Arik Elfassy, shown here with his son, is part of a team that developed an innovative two-part laboratory test to be used in a clinical trial to assess the efficacy of Pfizer’s C. diff vaccine candidate.

“I want my kids to stay excited about science,” says Elfassy, a Principal Scientist at Pfizer’s Vaccine Research site in Pearl River, N.Y. “So I don’t tell them exactly what I’m working on.”

For Elfassy, who must wear proper biosafety protective gear when in the lab, including working under a biosafety hood that filters out odors, the importance of what he’s doing far outweighs the “ick” factor. “You see it more from the scientific point of view that it may have a huge impact on human health and the medical community. It helps you get past it,” Elfassy says.

Seeing the big picture has certainly paid off. Elfassy and other team members have developed an innovative two-part laboratory test to be used in a clinical trial to assess the efficacy of Pfizer’s C. diff vaccine candidate. The assay is a critical part of showing whether the vaccine candidate is effective in building immunity to the toxins among some 16,000 subjects in a Phase 3 clinical trial.

‘Opportunistic’ C. Diff

C. diff is all around us, in the air, water and soil. Many people can carry the bacteria in their guts and never get sick. C. diff spores are passed in feces and spread through food, surfaces and objects, where the spores can survive for weeks or months. It is very difficult to get rid of these spores requiring special decontamination procedures, which is a burden to hospitals and other healthcare facilities where patients often present with C. diff disease and need to be isolated.

Some half a million Americans suffer from C. diff infections annually, and about 29,000 people die each year after contracting the infection. Most victims are  adults 50 years and older, with common conditions such as diabetes and hypertension or other conditions that require antibiotic use. Antibiotic use is also common in older adults and it is the perfect driver for C. diff to rear its ugly head. Antibiotics disturb the normal gut microflora and C. diff gains an  advantage by being able to grow unleashed from other gut residents that normally keep C. diff in check. 

Testing for Toxins

The C. diff bacteria itself is not what makes people sick; rather when the pathogen grows uncontrollably, it produces two types of toxins that attack the lining of the gut, destroying it and thus causing diarrhea and inflammation. The current investigational vaccine being tested trains the immune system to develop antibodies against these disease-causing toxins. In studying the effectiveness of the vaccine during clinical trials, researchers needed to develop a two-fold test, according to Elfassy. “For our vaccine to show efficacy, we need to show protection against these toxins, not the bacteria,” he says.  

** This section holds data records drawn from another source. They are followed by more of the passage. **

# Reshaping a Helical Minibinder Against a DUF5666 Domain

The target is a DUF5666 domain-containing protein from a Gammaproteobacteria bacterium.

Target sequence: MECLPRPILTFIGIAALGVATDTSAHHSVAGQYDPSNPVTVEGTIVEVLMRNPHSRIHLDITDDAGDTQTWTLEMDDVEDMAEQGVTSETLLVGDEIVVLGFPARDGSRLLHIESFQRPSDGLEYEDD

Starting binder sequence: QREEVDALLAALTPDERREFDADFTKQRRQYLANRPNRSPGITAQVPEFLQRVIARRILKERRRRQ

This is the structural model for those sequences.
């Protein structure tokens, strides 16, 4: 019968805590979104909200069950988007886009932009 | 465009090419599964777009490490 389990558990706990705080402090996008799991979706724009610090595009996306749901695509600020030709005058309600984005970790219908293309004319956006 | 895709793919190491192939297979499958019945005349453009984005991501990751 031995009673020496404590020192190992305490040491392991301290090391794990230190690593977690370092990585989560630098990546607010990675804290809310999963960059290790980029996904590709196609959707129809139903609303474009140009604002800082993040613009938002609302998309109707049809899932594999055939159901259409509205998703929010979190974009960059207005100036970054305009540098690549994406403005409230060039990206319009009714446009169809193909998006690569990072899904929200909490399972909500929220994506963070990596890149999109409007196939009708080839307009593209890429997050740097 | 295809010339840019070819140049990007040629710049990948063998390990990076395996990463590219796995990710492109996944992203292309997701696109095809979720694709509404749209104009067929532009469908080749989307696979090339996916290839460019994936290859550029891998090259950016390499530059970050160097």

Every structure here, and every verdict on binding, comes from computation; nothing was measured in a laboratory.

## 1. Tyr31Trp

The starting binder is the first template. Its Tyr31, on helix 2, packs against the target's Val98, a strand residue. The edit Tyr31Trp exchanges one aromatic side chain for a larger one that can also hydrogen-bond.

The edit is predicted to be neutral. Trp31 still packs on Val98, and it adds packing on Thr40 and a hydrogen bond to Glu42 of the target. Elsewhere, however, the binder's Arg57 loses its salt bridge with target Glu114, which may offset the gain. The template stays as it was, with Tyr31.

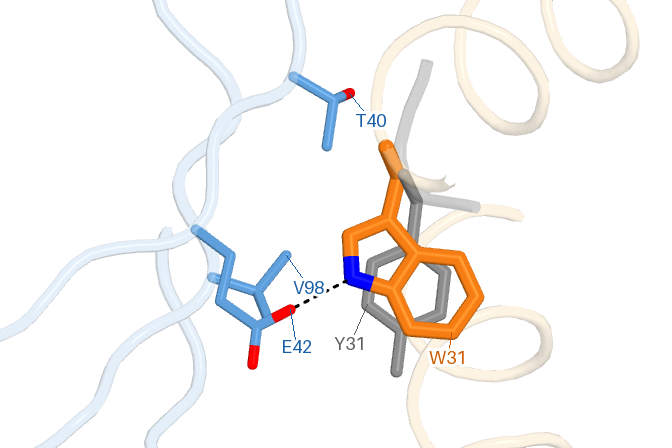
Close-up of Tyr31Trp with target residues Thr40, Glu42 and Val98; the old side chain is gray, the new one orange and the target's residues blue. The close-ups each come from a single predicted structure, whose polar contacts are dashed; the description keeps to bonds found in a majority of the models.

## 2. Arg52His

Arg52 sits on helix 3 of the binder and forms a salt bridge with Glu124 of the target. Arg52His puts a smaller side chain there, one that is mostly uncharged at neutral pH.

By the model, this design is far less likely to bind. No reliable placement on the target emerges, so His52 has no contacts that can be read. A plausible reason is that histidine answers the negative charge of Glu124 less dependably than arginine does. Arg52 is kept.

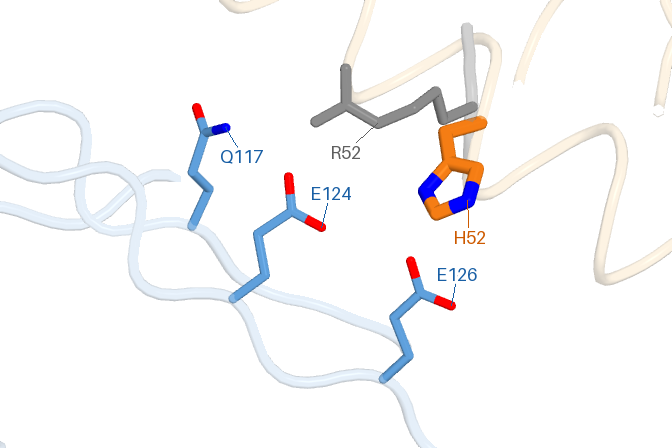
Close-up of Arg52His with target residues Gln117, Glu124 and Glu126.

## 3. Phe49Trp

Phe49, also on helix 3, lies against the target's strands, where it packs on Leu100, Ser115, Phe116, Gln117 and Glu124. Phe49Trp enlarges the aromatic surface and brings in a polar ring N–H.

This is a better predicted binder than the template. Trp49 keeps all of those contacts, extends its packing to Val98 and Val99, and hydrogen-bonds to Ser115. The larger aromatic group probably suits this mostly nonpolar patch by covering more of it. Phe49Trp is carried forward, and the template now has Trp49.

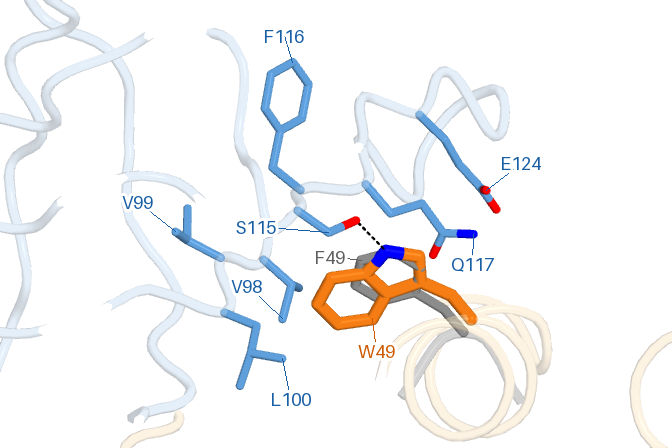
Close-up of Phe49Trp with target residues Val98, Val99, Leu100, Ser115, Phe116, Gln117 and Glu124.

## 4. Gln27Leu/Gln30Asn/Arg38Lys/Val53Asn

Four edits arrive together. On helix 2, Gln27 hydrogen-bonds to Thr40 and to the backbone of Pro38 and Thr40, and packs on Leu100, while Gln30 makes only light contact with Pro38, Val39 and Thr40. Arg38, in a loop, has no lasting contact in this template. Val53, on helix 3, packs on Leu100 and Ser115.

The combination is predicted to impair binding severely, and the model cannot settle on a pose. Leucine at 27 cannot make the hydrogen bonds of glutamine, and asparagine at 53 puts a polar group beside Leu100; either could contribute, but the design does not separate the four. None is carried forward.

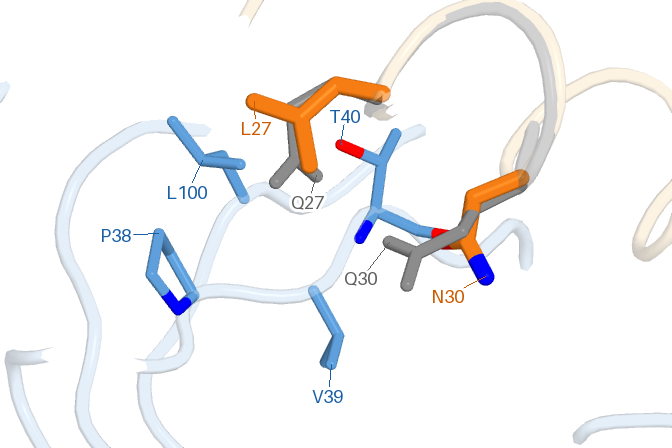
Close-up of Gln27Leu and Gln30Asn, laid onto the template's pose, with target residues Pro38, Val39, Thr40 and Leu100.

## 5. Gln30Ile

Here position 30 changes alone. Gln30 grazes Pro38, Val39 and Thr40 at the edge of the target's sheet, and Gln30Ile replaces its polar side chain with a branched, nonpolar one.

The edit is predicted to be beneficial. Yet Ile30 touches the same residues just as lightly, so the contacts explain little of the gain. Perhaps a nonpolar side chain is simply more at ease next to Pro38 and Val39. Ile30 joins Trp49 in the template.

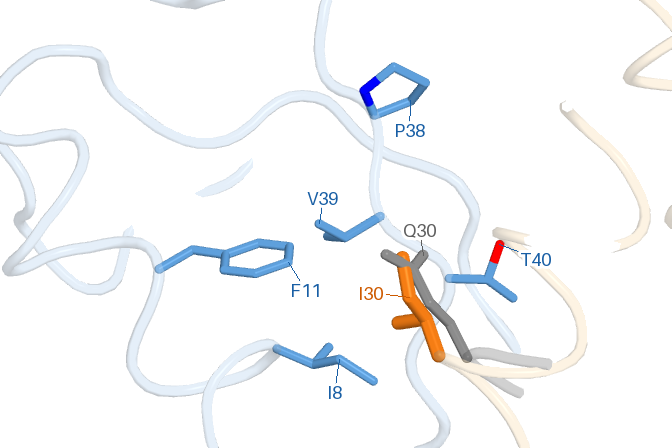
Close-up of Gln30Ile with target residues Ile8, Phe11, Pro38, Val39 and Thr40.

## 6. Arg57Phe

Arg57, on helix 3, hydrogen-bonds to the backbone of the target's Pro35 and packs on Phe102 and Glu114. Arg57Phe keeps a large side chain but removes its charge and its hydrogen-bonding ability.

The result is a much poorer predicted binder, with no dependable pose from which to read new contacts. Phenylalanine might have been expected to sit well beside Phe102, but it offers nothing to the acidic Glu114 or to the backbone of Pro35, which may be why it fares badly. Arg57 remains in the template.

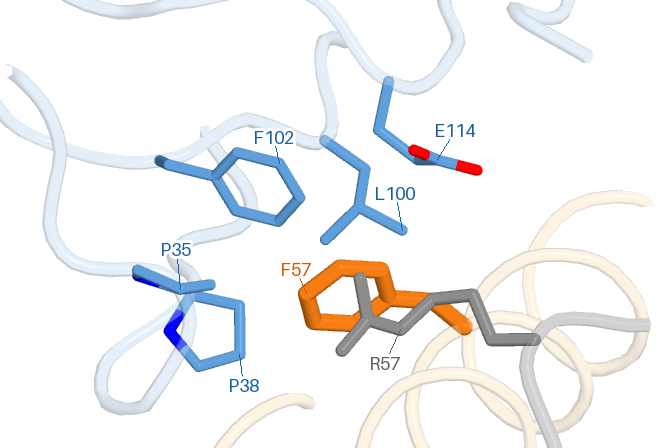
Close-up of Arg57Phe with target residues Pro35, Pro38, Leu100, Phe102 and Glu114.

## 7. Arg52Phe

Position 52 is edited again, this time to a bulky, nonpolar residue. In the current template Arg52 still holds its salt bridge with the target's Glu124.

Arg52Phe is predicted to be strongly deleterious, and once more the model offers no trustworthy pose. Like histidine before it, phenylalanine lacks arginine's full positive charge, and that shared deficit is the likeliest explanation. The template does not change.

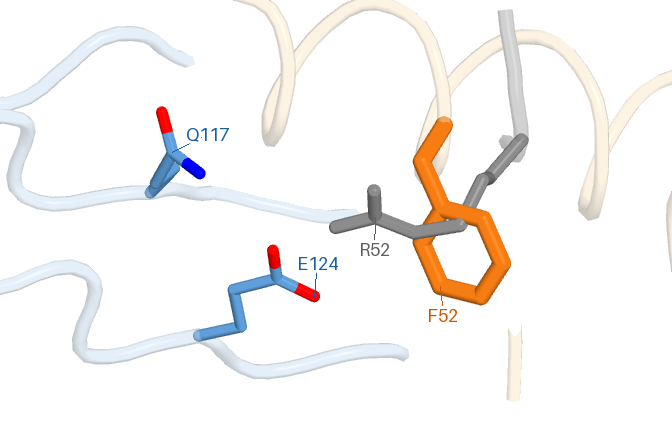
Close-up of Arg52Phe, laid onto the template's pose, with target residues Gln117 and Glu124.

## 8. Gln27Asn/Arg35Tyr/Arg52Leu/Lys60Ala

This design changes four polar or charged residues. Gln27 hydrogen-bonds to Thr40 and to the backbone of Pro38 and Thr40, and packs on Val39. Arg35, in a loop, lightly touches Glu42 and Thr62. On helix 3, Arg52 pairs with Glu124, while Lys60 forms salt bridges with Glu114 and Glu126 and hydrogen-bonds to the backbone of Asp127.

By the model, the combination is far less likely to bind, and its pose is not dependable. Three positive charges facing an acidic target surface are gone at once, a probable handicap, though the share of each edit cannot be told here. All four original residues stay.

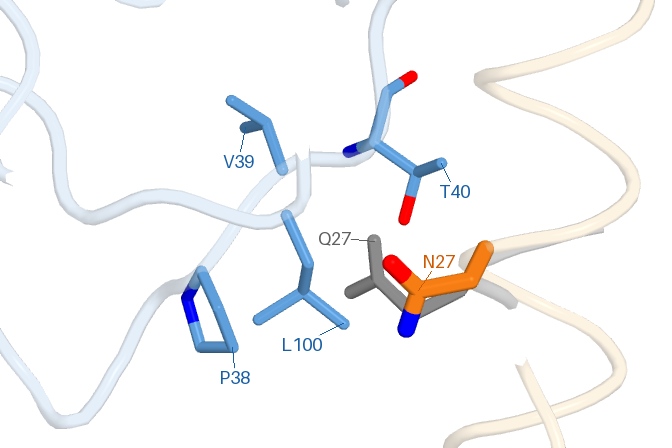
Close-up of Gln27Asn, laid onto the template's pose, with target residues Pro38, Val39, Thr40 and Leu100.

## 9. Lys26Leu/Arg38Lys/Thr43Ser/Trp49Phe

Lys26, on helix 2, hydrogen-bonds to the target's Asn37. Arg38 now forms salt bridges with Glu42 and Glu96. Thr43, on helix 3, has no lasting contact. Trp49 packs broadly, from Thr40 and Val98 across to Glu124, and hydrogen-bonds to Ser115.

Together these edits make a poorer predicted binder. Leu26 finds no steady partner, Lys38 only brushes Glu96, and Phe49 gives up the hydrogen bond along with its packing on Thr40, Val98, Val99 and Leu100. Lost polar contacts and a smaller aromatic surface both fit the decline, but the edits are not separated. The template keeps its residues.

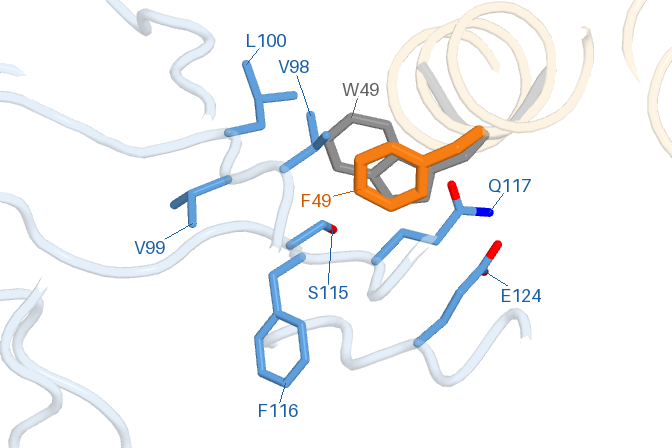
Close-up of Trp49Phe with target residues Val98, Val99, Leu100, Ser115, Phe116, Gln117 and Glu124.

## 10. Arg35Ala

The existing lab tests were either not sensitive enough and/or  subject to human error because they required scientists to visually analyze the shape of cell samples under a microscope to detect the presence of the toxin, Elfassy says. Now, with the current assays that Elfassy and his team spent years developing and validating, the process is automated using a two-part algorithm, with no need for human analysis by eye. In the first part, samples are screened for the bacteria that contain toxin-producing genes; the samples that are positive are then screened for the presence of toxins. “We can have our automated systems tell us whether a stool sample is positive or negative,” Elfassy says.

And it meets the gold standard of scientific and clinical research and development, as a test that is very reproducible, reliable and sensitive. “Everything is being treated the same exact way from the first day of the trial to the last,” he says. “I feel a huge amount of responsibility because our test is helping to define whether the vaccine works or not.”